Feminism and #MeToo and all that. But she couldn’t help it.
She felt like the exception, like those movements were talking about other women and not her.
“Now, I have something to ask you,” Morgan began. She fanned tears from her face and took Avery’s hands. “Will you be my maid of honor?”
Avery’s jaw dropped slightly. Part of her had thought she’d be excused from this massive responsibility when it came time for Morgan’s wedding, because Morgan’s childhood friend Kim was an event planner and loved doing this kind of thing.
Avery also hoped that Morgan wouldn’t put her in the line of fire so soon, in front of all the people who thought she’d cheated on Ryan.
What happened senior year didn’t happen that long ago, and their group of friends still wanted nothing to do with her, while of course Noah hadn’t suffered at all from the fallout.
He was lucky his head was down when they were in that bedroom at the party, that Avery’s face was the only one visible through that crack in the door.
Everyone thought she’d hooked up with Ronald Archibald, the rando nobody was friends with who only lived in that room because he needed housing.
Nobody knew it had been Noah sucking the life out of her.
Avery tensed. “Are you sure?
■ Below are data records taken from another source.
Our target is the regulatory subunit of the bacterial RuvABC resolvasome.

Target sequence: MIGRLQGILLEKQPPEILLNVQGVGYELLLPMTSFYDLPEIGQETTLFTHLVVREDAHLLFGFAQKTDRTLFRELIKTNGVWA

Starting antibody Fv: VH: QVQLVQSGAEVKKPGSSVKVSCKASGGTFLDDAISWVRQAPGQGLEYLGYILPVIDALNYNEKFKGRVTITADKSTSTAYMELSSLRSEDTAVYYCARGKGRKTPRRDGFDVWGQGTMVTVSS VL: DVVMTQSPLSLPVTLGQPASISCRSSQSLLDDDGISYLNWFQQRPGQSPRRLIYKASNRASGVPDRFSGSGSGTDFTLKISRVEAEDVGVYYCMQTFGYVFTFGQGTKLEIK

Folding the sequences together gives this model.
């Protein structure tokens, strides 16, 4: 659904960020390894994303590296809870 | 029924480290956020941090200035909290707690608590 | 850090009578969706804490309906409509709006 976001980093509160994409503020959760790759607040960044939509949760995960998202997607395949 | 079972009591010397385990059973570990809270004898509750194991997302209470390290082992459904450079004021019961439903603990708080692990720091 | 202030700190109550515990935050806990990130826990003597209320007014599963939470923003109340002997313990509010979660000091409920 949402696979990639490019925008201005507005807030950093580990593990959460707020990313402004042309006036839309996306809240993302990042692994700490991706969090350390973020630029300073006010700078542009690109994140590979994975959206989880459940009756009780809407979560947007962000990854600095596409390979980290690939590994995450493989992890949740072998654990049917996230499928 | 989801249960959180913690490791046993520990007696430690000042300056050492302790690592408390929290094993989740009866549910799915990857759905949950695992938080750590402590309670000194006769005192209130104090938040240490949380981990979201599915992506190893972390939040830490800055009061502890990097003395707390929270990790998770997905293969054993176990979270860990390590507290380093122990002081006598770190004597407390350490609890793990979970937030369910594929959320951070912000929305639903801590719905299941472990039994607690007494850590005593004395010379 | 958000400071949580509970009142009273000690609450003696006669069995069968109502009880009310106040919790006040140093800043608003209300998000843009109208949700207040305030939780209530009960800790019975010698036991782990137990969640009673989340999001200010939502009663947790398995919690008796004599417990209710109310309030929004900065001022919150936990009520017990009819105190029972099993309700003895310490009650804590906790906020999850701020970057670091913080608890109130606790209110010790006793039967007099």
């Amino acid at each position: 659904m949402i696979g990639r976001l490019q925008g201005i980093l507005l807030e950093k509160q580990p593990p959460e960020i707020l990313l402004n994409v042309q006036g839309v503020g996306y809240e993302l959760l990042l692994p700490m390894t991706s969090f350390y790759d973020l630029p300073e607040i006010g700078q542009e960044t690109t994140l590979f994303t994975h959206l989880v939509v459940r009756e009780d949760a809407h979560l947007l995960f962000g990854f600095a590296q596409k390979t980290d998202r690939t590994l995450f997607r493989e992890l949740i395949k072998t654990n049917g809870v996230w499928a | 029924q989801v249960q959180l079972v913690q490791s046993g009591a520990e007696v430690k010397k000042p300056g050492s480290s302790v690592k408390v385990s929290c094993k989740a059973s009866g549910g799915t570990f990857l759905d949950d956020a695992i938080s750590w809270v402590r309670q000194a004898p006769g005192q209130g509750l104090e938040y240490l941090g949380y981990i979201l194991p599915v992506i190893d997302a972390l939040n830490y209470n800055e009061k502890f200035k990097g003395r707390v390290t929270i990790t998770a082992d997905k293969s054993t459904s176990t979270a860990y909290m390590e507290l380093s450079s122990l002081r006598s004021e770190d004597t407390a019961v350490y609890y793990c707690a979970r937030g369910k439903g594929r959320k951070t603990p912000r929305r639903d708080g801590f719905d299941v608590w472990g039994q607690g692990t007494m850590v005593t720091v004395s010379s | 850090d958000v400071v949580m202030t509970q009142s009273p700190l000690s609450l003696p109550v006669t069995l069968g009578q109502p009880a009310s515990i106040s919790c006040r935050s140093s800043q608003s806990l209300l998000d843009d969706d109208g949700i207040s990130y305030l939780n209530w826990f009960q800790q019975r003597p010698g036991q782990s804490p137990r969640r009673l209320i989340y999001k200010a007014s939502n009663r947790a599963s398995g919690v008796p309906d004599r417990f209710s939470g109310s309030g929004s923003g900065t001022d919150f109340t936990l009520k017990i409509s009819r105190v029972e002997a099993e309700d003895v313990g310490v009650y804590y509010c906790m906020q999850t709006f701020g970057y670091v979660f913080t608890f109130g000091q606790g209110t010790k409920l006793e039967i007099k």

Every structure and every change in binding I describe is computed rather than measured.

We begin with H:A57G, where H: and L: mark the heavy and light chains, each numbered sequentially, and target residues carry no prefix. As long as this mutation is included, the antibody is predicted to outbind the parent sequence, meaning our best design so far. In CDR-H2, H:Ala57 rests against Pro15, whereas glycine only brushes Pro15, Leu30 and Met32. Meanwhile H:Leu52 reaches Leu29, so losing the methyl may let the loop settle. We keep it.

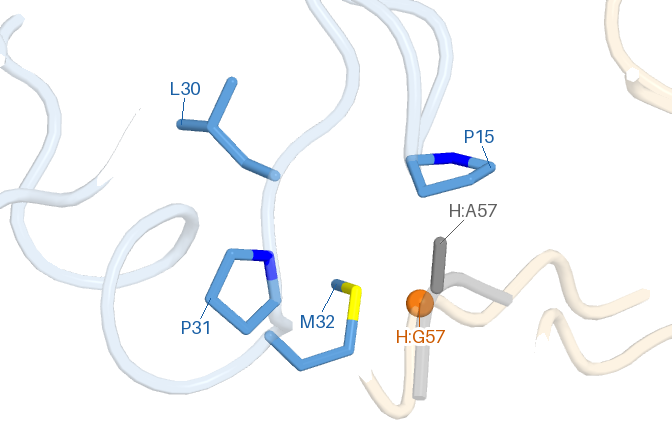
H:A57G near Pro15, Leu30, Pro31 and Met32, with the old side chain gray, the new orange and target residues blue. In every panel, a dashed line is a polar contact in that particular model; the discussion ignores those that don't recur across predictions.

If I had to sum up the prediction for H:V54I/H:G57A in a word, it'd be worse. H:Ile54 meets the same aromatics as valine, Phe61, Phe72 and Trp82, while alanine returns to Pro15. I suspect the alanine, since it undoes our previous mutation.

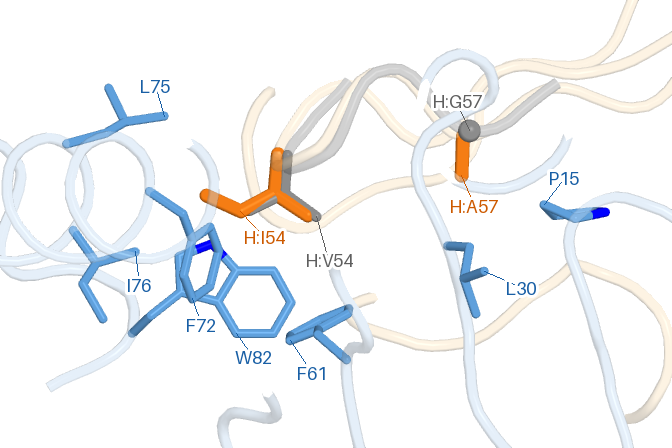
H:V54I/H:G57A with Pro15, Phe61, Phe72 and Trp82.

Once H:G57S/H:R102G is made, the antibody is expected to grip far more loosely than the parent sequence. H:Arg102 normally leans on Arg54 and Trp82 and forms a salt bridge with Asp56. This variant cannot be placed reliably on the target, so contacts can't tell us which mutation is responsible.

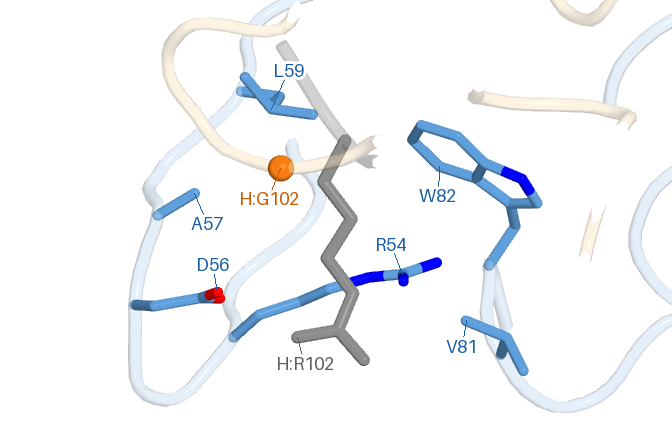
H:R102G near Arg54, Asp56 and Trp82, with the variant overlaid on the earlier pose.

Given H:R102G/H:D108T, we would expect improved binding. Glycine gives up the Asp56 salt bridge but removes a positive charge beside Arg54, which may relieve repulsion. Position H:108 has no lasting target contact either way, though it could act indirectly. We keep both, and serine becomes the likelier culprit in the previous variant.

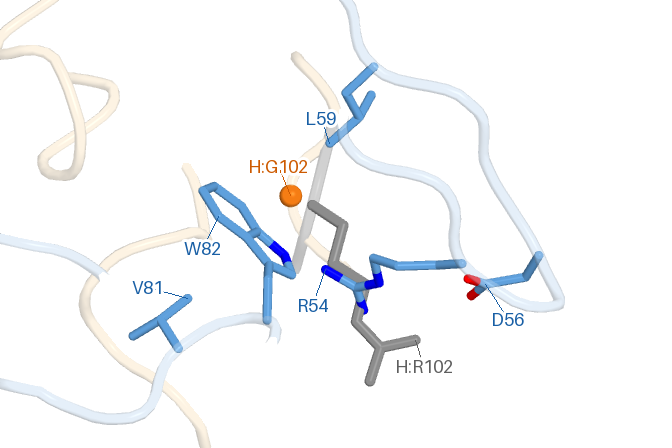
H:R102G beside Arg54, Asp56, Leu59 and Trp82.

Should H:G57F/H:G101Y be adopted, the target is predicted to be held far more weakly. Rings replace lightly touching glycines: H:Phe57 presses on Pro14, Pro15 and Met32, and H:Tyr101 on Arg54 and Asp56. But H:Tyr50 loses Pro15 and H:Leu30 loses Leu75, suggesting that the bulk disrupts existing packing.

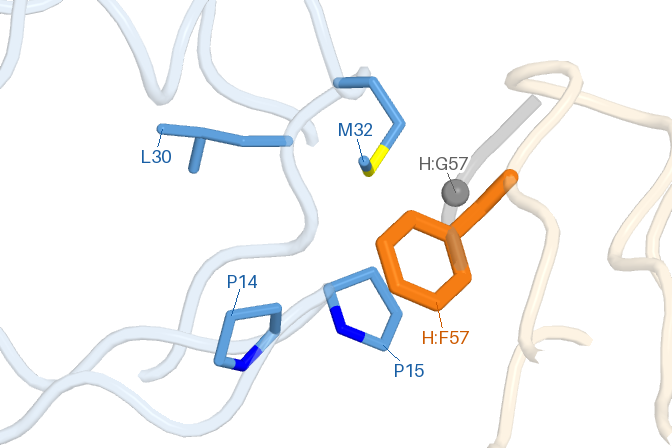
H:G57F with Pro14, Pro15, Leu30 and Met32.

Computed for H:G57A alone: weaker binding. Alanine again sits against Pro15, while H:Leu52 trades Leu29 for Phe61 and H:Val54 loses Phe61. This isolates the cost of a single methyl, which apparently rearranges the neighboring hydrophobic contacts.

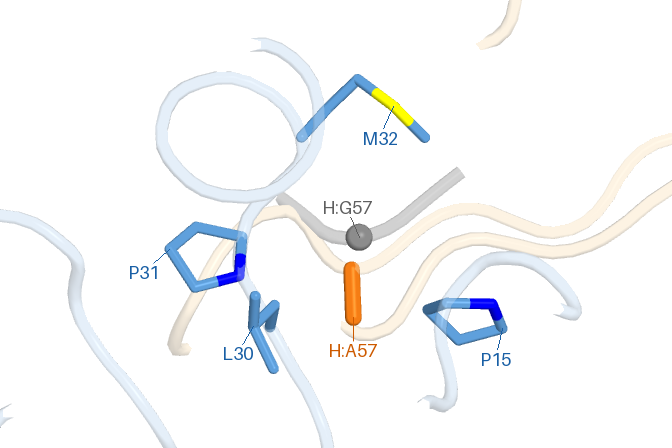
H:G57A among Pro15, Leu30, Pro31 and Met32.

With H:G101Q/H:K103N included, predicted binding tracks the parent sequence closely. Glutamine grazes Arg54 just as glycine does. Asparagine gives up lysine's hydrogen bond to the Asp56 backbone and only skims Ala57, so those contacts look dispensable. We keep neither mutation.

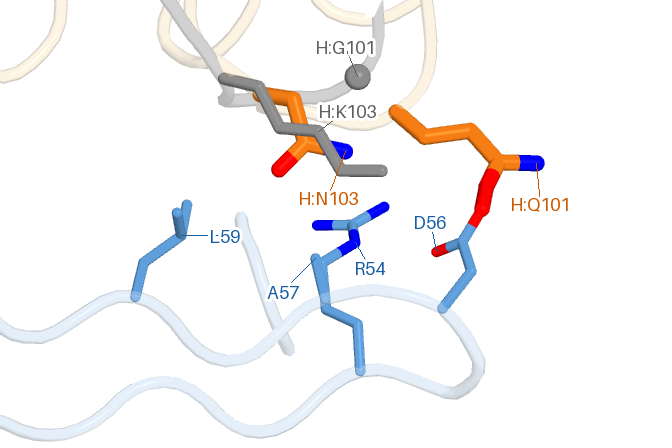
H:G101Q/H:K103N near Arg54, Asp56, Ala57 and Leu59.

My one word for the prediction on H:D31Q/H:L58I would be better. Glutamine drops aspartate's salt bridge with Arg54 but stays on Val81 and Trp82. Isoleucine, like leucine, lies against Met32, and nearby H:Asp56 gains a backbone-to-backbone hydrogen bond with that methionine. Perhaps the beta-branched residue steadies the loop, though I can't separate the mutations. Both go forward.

I—I’ve never even been to a wedding before. I don’t know the first thing about being a maid of honor.”
“Of course I’m sure!” Morgan’s face was wide-open, earnest. “And you’ll learn. It’s not like you’re doing everything by yourself. I’ll be with you.”
“But what if I mess everything up? What if I forget to pick up your garter or something? Do brides even wear garters anymore?”
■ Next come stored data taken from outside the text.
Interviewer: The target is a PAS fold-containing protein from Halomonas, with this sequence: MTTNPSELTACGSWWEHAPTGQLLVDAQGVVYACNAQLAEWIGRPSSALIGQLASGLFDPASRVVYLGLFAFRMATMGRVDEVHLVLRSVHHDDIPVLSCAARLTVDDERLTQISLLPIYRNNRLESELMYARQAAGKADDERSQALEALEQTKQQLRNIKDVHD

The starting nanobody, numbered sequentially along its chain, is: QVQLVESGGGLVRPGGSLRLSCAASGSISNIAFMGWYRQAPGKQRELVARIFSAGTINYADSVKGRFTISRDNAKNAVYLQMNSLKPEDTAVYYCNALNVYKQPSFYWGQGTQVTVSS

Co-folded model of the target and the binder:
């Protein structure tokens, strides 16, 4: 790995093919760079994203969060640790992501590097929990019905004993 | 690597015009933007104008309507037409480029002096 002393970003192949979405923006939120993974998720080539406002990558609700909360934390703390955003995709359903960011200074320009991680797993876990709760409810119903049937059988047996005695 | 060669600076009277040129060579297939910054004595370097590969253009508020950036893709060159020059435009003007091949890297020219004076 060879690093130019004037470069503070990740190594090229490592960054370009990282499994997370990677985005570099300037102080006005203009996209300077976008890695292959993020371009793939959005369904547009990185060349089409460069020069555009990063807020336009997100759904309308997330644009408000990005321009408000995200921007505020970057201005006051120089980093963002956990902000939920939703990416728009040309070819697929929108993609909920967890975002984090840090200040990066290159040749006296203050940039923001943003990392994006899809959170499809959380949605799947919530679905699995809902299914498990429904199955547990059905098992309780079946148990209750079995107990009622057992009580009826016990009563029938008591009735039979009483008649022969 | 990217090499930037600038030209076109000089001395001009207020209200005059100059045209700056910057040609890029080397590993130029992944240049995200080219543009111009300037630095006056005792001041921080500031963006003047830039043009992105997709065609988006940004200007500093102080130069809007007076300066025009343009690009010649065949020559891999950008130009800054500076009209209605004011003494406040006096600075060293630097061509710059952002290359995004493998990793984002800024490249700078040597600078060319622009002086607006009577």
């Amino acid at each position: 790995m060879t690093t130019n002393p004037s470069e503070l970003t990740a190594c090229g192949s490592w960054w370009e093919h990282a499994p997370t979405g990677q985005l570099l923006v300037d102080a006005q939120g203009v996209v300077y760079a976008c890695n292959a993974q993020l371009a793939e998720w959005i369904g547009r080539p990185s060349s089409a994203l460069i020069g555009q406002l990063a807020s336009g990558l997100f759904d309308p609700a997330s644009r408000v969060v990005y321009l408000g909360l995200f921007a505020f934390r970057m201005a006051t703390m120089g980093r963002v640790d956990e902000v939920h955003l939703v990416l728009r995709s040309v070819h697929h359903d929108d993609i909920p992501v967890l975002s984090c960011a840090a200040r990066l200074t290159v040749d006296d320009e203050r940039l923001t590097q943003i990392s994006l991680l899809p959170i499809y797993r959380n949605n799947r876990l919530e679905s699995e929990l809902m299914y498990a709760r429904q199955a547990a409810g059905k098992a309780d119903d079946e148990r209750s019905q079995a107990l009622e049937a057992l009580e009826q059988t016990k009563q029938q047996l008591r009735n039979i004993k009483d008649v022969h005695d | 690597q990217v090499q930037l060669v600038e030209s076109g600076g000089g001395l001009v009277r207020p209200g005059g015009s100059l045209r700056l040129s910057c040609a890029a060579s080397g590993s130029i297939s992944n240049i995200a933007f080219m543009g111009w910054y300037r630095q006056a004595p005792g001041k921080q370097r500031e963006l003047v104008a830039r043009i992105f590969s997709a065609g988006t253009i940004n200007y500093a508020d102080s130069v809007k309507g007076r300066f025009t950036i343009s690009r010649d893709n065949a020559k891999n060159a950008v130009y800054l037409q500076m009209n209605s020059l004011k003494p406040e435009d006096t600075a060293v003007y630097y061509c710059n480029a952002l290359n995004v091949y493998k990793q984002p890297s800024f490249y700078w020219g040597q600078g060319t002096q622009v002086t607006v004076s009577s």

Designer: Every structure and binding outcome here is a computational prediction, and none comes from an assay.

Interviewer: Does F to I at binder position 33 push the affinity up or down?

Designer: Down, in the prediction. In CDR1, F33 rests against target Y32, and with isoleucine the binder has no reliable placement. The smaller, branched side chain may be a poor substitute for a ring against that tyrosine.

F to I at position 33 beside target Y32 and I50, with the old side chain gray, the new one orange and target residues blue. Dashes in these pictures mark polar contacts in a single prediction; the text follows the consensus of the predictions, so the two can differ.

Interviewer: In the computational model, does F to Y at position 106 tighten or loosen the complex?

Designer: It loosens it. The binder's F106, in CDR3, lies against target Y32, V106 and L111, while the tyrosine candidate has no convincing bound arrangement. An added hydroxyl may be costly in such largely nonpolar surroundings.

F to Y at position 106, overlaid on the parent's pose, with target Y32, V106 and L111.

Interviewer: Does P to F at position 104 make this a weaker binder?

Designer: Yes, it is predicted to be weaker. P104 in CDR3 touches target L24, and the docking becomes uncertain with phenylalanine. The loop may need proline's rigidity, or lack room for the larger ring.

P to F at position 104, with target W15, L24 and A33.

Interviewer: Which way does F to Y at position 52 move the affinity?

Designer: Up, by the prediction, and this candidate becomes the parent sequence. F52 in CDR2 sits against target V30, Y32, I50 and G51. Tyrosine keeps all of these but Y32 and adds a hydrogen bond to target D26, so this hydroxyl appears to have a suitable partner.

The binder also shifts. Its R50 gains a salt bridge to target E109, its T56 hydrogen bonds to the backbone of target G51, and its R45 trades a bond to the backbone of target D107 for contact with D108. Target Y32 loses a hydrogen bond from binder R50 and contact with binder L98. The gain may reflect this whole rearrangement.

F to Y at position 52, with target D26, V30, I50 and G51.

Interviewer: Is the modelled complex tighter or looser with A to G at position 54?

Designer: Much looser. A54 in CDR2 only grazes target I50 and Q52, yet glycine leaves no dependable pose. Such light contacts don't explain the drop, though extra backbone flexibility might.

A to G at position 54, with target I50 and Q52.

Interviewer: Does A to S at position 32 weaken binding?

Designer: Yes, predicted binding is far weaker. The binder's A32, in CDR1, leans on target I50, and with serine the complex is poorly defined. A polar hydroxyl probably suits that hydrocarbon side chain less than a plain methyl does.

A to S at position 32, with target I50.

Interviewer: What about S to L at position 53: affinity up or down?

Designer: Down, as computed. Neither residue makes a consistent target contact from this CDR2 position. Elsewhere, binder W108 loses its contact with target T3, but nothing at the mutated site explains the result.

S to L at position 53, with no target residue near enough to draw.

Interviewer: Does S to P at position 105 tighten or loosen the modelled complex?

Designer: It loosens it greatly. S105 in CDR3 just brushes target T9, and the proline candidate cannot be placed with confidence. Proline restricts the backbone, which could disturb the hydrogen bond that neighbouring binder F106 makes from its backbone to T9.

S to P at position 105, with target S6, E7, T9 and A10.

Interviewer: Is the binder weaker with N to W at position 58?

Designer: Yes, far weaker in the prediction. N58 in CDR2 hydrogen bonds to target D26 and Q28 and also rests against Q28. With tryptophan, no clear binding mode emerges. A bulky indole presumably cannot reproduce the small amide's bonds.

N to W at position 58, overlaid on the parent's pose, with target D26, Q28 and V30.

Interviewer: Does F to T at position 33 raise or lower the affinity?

Morgan laughed. “You won’t mess anything up. You’re super responsible.” She paused, then backtracked. “Well, you’re capable of being responsible. I’ve seen it. You just gotta … I don’t know. Tap into that again.”
Avery bit her cheek, piercing the tender flesh with her teeth.
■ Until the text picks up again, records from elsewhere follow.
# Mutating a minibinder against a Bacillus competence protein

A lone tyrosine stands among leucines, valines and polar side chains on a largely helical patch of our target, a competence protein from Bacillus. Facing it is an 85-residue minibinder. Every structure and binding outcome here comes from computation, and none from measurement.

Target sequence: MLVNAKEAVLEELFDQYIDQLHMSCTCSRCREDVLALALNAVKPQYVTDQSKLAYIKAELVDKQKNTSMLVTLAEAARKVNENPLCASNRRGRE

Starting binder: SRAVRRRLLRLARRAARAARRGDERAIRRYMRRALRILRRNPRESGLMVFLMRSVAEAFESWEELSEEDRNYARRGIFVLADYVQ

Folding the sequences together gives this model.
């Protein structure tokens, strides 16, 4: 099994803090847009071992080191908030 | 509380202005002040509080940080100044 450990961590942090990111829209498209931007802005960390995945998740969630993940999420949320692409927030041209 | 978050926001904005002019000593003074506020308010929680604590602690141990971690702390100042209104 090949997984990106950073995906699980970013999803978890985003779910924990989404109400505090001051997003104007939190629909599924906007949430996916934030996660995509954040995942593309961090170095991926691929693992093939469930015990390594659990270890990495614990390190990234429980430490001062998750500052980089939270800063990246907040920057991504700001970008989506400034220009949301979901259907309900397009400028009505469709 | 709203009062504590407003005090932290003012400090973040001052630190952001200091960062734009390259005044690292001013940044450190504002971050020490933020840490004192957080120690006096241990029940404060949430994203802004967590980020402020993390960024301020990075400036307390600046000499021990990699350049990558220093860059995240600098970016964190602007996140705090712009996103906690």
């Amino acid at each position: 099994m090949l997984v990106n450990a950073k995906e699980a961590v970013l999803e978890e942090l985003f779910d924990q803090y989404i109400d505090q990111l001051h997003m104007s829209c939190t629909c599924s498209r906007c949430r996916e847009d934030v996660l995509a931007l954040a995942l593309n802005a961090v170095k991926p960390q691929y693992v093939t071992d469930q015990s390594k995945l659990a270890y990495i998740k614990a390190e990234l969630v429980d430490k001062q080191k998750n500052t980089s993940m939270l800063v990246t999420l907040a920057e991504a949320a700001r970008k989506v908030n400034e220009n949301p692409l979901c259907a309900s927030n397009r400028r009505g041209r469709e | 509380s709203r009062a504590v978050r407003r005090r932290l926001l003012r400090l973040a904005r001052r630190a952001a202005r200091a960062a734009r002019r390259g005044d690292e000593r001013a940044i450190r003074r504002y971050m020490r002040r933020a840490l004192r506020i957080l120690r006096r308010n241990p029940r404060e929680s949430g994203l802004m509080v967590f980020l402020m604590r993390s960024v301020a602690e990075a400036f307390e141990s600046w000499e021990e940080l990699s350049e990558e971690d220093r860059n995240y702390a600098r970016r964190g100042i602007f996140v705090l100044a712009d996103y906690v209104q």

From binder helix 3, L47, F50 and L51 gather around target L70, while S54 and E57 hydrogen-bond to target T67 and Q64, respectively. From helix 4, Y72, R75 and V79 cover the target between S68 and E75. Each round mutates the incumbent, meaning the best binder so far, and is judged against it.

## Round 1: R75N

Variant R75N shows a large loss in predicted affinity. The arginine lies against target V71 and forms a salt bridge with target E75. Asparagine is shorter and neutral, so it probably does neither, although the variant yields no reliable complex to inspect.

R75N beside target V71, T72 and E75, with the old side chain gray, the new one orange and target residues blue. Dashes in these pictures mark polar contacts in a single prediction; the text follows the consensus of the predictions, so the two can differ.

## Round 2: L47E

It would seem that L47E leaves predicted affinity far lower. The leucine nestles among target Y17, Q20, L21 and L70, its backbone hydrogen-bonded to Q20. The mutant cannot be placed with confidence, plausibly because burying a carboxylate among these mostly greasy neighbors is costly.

Maybe there once existed a version of Avery who was responsible, a girl who used to read novels and spend her weekends going to brunch and was generally just normal.
But now Morgan was making a huge mistake.
Avery was the girl whose credit card got declined for a four-dollar coffee at Starbucks, who let her houseplants wither and die from lack of watering, who got both a pregnancy scare and a gonorrhea diagnosis from the same one-night stand.
She was different now. Someone she hardly recognized.
Morgan folded her hands in front of her chest, pouting. “Please?”
Avery studied Morgan, her last remaining friend in the world.
After Ryan broke up with her, Avery made it clear to Morgan that she didn’t want her to pick sides, and Morgan did her best to stay friends with everyone.
She forgave Avery for sleeping with Ronald while understanding why everyone else wouldn’t.
And it wasn’t like Avery corrected anyone’s version of events of what happened that night.
She could never say out loud the terrifying things that Noah did to her. That would just make them real.